Would you return every entry below exactly as written, without its images?
:: SUPPLIED ENTRIES
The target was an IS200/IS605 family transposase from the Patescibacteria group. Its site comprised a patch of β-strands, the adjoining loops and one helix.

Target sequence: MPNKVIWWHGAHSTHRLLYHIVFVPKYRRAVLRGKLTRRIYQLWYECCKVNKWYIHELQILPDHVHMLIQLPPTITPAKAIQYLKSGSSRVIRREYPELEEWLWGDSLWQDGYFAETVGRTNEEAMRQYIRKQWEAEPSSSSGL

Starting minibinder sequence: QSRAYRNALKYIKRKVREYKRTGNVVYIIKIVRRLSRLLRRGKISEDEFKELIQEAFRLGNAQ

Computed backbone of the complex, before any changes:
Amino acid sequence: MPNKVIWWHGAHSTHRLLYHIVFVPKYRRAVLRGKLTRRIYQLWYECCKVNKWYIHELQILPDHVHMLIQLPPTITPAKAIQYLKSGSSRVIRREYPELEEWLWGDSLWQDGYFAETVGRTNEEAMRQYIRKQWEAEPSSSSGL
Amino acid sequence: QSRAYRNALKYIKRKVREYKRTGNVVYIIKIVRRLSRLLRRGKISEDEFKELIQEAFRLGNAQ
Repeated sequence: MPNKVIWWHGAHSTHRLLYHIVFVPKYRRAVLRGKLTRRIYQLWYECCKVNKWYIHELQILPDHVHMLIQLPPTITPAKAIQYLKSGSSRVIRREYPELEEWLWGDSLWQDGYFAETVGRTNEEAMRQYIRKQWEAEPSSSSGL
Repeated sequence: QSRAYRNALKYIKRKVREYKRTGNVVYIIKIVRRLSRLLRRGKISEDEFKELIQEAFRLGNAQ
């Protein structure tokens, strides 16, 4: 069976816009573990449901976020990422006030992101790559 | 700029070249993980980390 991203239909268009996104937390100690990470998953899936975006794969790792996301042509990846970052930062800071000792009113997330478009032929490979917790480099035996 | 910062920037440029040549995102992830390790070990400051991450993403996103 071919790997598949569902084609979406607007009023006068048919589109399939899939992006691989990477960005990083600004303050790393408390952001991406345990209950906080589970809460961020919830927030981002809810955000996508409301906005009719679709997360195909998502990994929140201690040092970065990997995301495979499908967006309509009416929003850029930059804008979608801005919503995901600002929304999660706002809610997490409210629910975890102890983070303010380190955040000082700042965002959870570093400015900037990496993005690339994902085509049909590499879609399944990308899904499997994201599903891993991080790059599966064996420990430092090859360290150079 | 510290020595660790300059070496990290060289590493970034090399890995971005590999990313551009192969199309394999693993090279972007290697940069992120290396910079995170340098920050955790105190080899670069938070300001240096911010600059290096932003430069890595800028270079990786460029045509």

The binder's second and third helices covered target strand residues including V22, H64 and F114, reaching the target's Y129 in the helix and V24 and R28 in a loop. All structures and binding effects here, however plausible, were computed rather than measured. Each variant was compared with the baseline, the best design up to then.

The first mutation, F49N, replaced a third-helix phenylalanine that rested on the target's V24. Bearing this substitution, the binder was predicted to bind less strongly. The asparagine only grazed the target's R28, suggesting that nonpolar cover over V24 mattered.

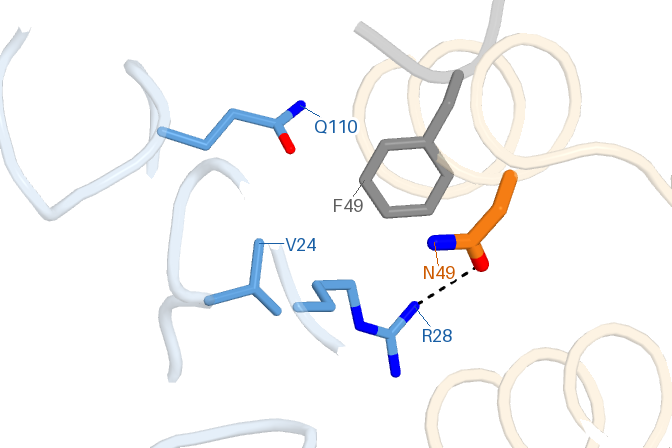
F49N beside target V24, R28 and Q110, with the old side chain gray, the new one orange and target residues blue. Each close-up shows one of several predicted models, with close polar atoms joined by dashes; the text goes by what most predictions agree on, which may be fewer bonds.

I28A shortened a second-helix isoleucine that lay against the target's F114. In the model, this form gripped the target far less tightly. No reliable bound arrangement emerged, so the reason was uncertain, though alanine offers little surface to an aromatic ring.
::::
# OUTPUT OF THE TASK:
The target was an IS200/IS605 family transposase from the Patescibacteria group. Its site comprised a patch of β-strands, the adjoining loops and one helix.

Target sequence: MPNKVIWWHGAHSTHRLLYHIVFVPKYRRAVLRGKLTRRIYQLWYECCKVNKWYIHELQILPDHVHMLIQLPPTITPAKAIQYLKSGSSRVIRREYPELEEWLWGDSLWQDGYFAETVGRTNEEAMRQYIRKQWEAEPSSSSGL

Starting minibinder sequence: QSRAYRNALKYIKRKVREYKRTGNVVYIIKIVRRLSRLLRRGKISEDEFKELIQEAFRLGNAQ

Computed backbone of the complex, before any changes:
Amino acid sequence: MPNKVIWWHGAHSTHRLLYHIVFVPKYRRAVLRGKLTRRIYQLWYECCKVNKWYIHELQILPDHVHMLIQLPPTITPAKAIQYLKSGSSRVIRREYPELEEWLWGDSLWQDGYFAETVGRTNEEAMRQYIRKQWEAEPSSSSGL
Amino acid sequence: QSRAYRNALKYIKRKVREYKRTGNVVYIIKIVRRLSRLLRRGKISEDEFKELIQEAFRLGNAQ
Repeated sequence: MPNKVIWWHGAHSTHRLLYHIVFVPKYRRAVLRGKLTRRIYQLWYECCKVNKWYIHELQILPDHVHMLIQLPPTITPAKAIQYLKSGSSRVIRREYPELEEWLWGDSLWQDGYFAETVGRTNEEAMRQYIRKQWEAEPSSSSGL
Repeated sequence: QSRAYRNALKYIKRKVREYKRTGNVVYIIKIVRRLSRLLRRGKISEDEFKELIQEAFRLGNAQ
């Protein structure tokens, strides 16, 4: 069976816009573990449901976020990422006030992101790559 | 700029070249993980980390 991203239909268009996104937390100690990470998953899936975006794969790792996301042509990846970052930062800071000792009113997330478009032929490979917790480099035996 | 910062920037440029040549995102992830390790070990400051991450993403996103 071919790997598949569902084609979406607007009023006068048919589109399939899939992006691989990477960005990083600004303050790393408390952001991406345990209950906080589970809460961020919830927030981002809810955000996508409301906005009719679709997360195909998502990994929140201690040092970065990997995301495979499908967006309509009416929003850029930059804008979608801005919503995901600002929304999660706002809610997490409210629910975890102890983070303010380190955040000082700042965002959870570093400015900037990496993005690339994902085509049909590499879609399944990308899904499997994201599903891993991080790059599966064996420990430092090859360290150079 | 510290020595660790300059070496990290060289590493970034090399890995971005590999990313551009192969199309394999693993090279972007290697940069992120290396910079995170340098920050955790105190080899670069938070300001240096911010600059290096932003430069890595800028270079990786460029045509």

The binder's second and third helices covered target strand residues including V22, H64 and F114, reaching the target's Y129 in the helix and V24 and R28 in a loop. All structures and binding effects here, however plausible, were computed rather than measured. Each variant was compared with the baseline, the best design up to then.

The first mutation, F49N, replaced a third-helix phenylalanine that rested on the target's V24. Bearing this substitution, the binder was predicted to bind less strongly. The asparagine only grazed the target's R28, suggesting that nonpolar cover over V24 mattered.

F49N beside target V24, R28 and Q110, with the old side chain gray, the new one orange and target residues blue. Each close-up shows one of several predicted models, with close polar atoms joined by dashes; the text goes by what most predictions agree on, which may be fewer bonds.

I28A shortened a second-helix isoleucine that lay against the target's F114. In the model, this form gripped the target far less tightly. No reliable bound arrangement emerged, so the reason was uncertain, though alanine offers little surface to an aromatic ring.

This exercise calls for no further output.